We both wondered though why in St. Matthew’s gospel the account presented Jesus as riding simultaneously on a donkey and on a colt.

So I was delighted to come across this blog meditation by a former Episcopal priest who is now a priest of the Orthodox Church which discusses this very question:

“Here the second beast is handled under the mystery of the faith. Christ, Lord of Israel, the ass who has been tamed, and Lord of the Gentiles, the untamed foal, is the Lord of both! Modern critics might race to cry ‘foul’ (no pun intended), but the ancient hymnographer has come closer to the heart of Scripture than either the modern sceptic or the modern literalist will ever know.

The inspired (I know no other word) imagination of the early Church that took the ‘Apostolic Hypothesis,’ as St.
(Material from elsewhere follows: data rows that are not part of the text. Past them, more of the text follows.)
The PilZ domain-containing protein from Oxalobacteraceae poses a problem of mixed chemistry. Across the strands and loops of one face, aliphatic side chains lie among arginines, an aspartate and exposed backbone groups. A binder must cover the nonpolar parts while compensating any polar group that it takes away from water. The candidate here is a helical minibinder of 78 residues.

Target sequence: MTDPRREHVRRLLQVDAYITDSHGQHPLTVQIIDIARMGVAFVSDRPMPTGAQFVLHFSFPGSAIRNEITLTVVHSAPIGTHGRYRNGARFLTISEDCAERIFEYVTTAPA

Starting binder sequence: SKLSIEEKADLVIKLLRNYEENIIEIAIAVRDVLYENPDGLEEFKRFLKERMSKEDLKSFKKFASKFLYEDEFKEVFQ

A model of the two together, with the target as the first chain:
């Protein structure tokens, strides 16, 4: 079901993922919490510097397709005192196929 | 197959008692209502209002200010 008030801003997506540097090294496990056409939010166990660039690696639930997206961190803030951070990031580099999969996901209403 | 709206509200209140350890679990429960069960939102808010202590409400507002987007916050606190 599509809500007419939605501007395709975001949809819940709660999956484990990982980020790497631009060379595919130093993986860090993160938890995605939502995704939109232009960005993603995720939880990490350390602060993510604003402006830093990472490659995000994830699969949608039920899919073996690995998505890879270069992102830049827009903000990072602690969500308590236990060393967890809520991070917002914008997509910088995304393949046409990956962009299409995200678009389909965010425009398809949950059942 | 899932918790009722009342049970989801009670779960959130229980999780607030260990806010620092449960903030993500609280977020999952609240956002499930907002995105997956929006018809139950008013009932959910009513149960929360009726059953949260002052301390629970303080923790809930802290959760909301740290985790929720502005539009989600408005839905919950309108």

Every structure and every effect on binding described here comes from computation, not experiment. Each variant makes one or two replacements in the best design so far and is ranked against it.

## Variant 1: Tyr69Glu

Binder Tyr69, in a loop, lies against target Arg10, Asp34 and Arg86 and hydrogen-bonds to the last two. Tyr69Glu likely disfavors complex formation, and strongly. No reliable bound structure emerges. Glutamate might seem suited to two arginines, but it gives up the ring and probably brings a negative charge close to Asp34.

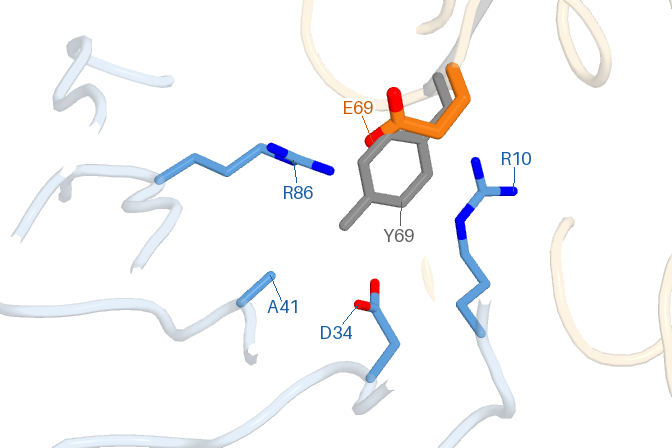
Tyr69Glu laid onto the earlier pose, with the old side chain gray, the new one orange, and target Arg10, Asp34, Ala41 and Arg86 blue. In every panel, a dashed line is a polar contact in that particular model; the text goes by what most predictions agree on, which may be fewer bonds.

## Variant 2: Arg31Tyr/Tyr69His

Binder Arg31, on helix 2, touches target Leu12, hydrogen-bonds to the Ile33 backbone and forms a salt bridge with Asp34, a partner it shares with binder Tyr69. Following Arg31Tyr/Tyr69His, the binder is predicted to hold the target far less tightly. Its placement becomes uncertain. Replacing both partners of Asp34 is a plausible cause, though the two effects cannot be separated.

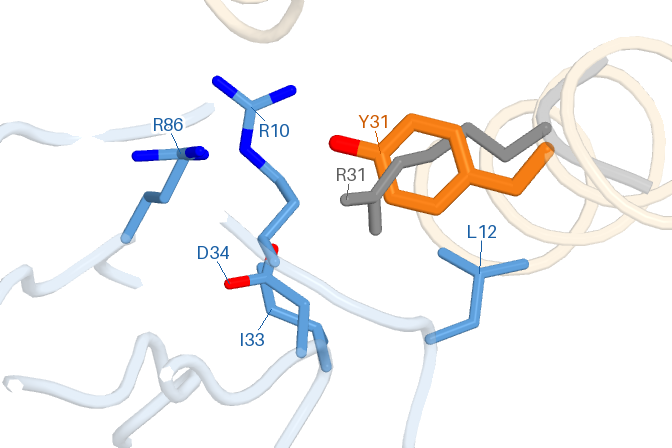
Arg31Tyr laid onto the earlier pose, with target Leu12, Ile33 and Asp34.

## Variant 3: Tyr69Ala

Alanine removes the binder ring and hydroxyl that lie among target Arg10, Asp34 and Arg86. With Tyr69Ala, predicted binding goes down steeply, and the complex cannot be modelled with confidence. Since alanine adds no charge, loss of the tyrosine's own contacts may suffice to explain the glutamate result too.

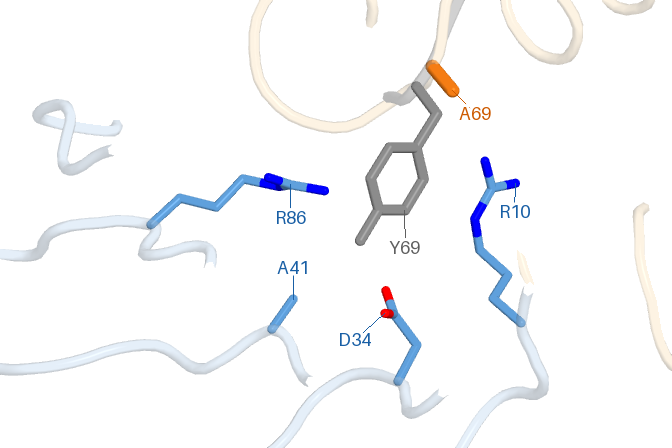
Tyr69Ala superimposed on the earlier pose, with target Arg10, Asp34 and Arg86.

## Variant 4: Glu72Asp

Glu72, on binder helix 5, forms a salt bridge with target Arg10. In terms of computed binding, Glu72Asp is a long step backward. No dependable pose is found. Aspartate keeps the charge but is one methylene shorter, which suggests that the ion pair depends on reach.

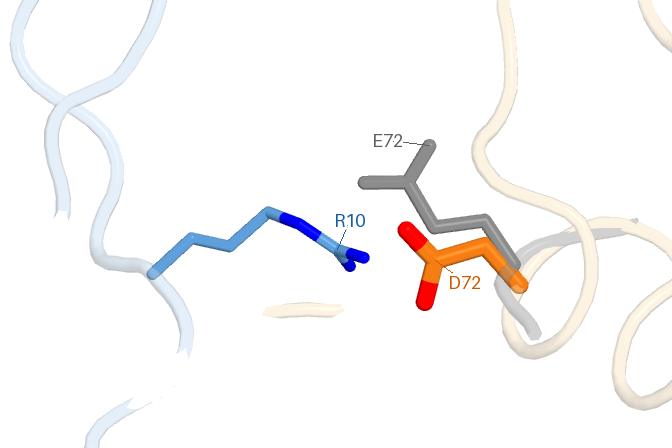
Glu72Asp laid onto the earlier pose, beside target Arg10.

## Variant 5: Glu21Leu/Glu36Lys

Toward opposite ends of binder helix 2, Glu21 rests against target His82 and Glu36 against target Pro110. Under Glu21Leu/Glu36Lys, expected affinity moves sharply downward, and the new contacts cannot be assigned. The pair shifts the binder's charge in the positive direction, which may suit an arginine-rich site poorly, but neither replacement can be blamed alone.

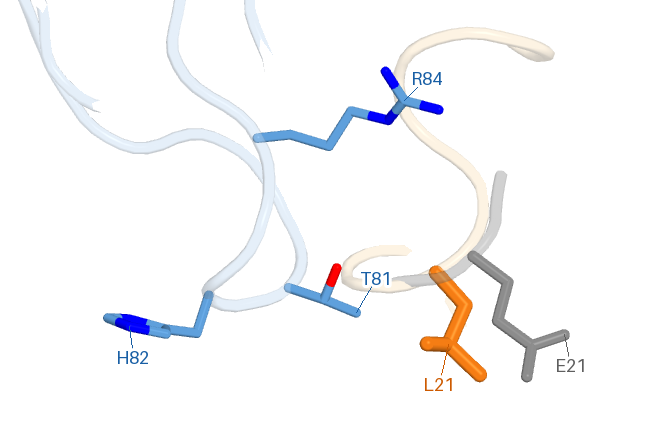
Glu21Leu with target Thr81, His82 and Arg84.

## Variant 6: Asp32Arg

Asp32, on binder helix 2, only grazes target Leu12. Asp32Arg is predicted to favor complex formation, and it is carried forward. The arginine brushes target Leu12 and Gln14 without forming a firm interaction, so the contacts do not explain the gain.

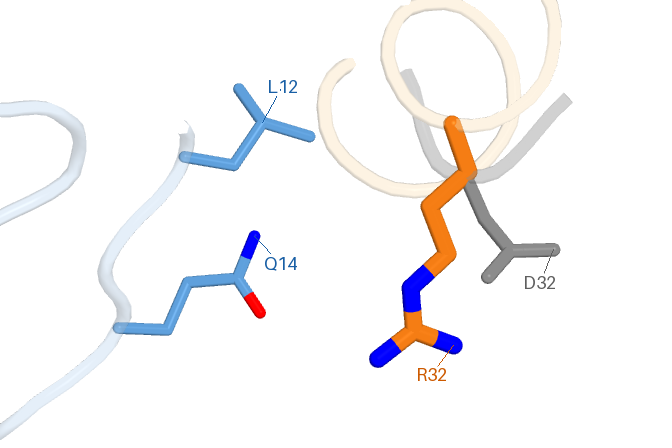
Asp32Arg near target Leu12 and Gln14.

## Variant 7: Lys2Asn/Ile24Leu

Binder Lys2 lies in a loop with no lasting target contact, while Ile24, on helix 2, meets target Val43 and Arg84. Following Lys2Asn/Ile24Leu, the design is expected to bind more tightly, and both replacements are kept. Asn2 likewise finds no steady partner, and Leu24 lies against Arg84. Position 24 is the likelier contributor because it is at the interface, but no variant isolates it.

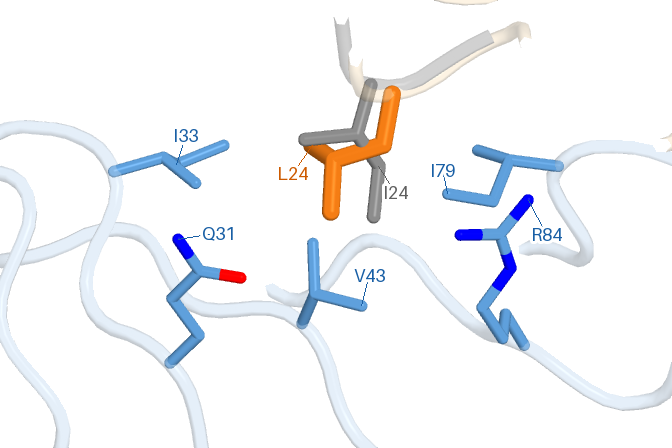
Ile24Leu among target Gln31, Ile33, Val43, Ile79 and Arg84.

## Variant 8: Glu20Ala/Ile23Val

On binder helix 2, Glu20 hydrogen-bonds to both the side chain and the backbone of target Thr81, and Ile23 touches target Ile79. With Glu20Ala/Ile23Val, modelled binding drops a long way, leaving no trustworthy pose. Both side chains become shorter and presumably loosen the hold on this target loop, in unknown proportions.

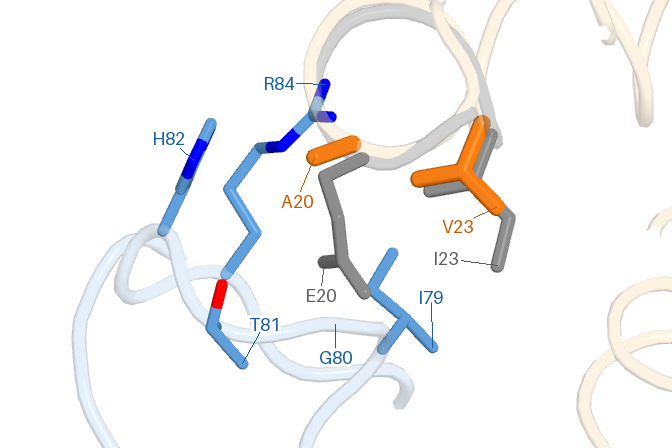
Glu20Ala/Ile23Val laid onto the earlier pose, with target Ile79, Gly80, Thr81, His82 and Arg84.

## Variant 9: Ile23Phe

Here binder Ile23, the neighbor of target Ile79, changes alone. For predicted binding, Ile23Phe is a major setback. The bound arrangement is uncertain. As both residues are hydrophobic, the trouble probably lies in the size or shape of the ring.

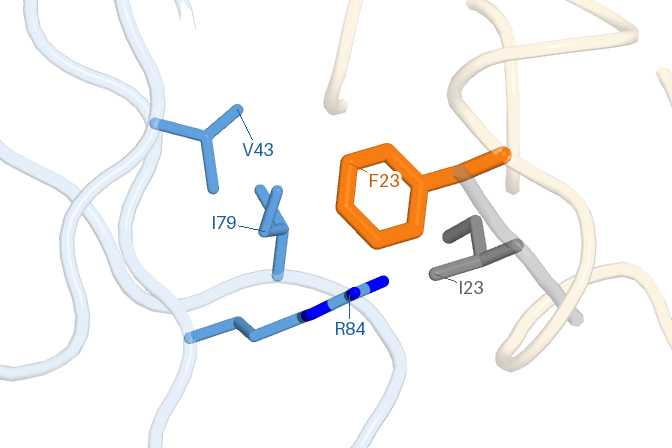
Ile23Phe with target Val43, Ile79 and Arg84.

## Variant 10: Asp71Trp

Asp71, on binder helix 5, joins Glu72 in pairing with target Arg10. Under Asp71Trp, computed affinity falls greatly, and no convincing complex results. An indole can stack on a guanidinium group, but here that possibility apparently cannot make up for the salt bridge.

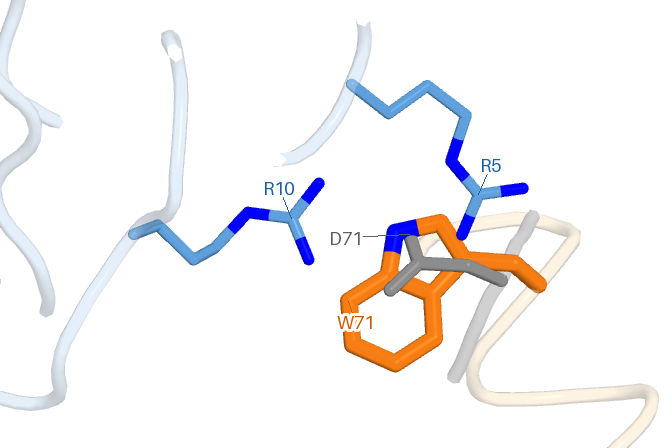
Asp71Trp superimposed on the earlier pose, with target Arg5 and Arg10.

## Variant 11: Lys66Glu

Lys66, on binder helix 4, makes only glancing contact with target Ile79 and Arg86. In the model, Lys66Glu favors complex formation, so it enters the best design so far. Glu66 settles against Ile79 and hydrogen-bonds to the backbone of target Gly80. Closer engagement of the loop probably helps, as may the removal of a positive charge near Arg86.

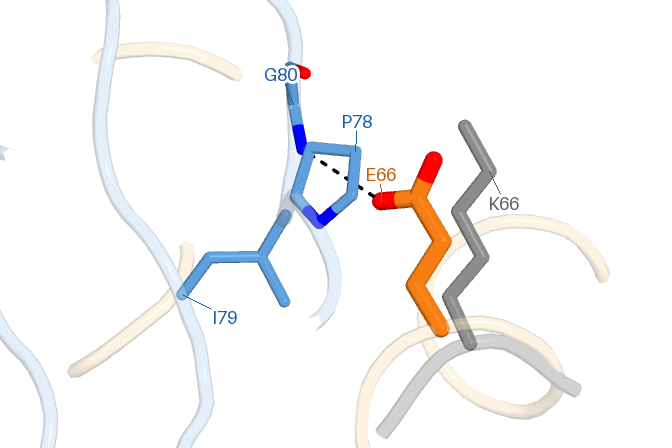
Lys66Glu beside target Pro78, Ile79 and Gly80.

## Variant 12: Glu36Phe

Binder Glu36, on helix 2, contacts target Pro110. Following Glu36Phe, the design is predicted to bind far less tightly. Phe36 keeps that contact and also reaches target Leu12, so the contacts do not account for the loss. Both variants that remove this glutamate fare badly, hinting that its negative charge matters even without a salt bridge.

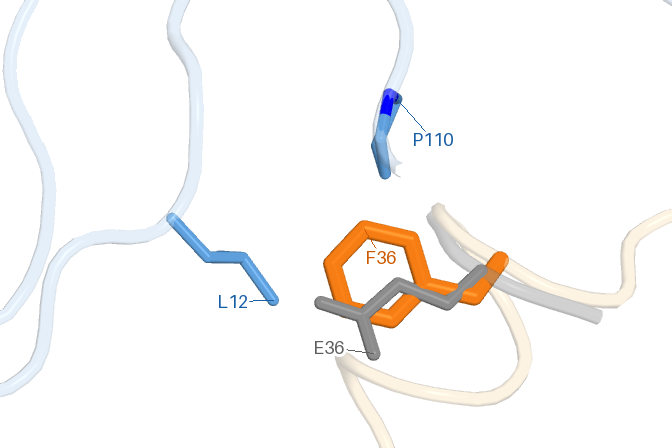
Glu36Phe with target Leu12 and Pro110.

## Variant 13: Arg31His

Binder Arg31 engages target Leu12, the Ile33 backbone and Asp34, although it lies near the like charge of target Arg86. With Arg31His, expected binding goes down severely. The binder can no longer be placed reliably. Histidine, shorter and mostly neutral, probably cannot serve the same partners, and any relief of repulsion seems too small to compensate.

Irenaeus would call it, and fashioned the framework on which the Old Testament would be read, is the same early Church that gave us the Gospels (inspired indeed) and the other writings of Scripture. Their treatment of prophecy is not obvious. Where is the three day resurrection prophesied (only in Jonah’s sojourn in the belly of the whale – now that is inspired interpretation)? The writers of the New Testament believed that everything in the Old, when read rightly would yield insight into the Messiah and the mystery of our salvation. But their creative insight (again, I believe it is inspired) is far removed from the flat-footed nonsense that we hear out of modern fundamentalist ‘prophetic’ scholars, whose reading of the Old Testament is almost as poorly constructed as the 19th century false prophecies of the book of Mormon! Neither bear any resemblance to the treatment of prophecy found in the New Testament.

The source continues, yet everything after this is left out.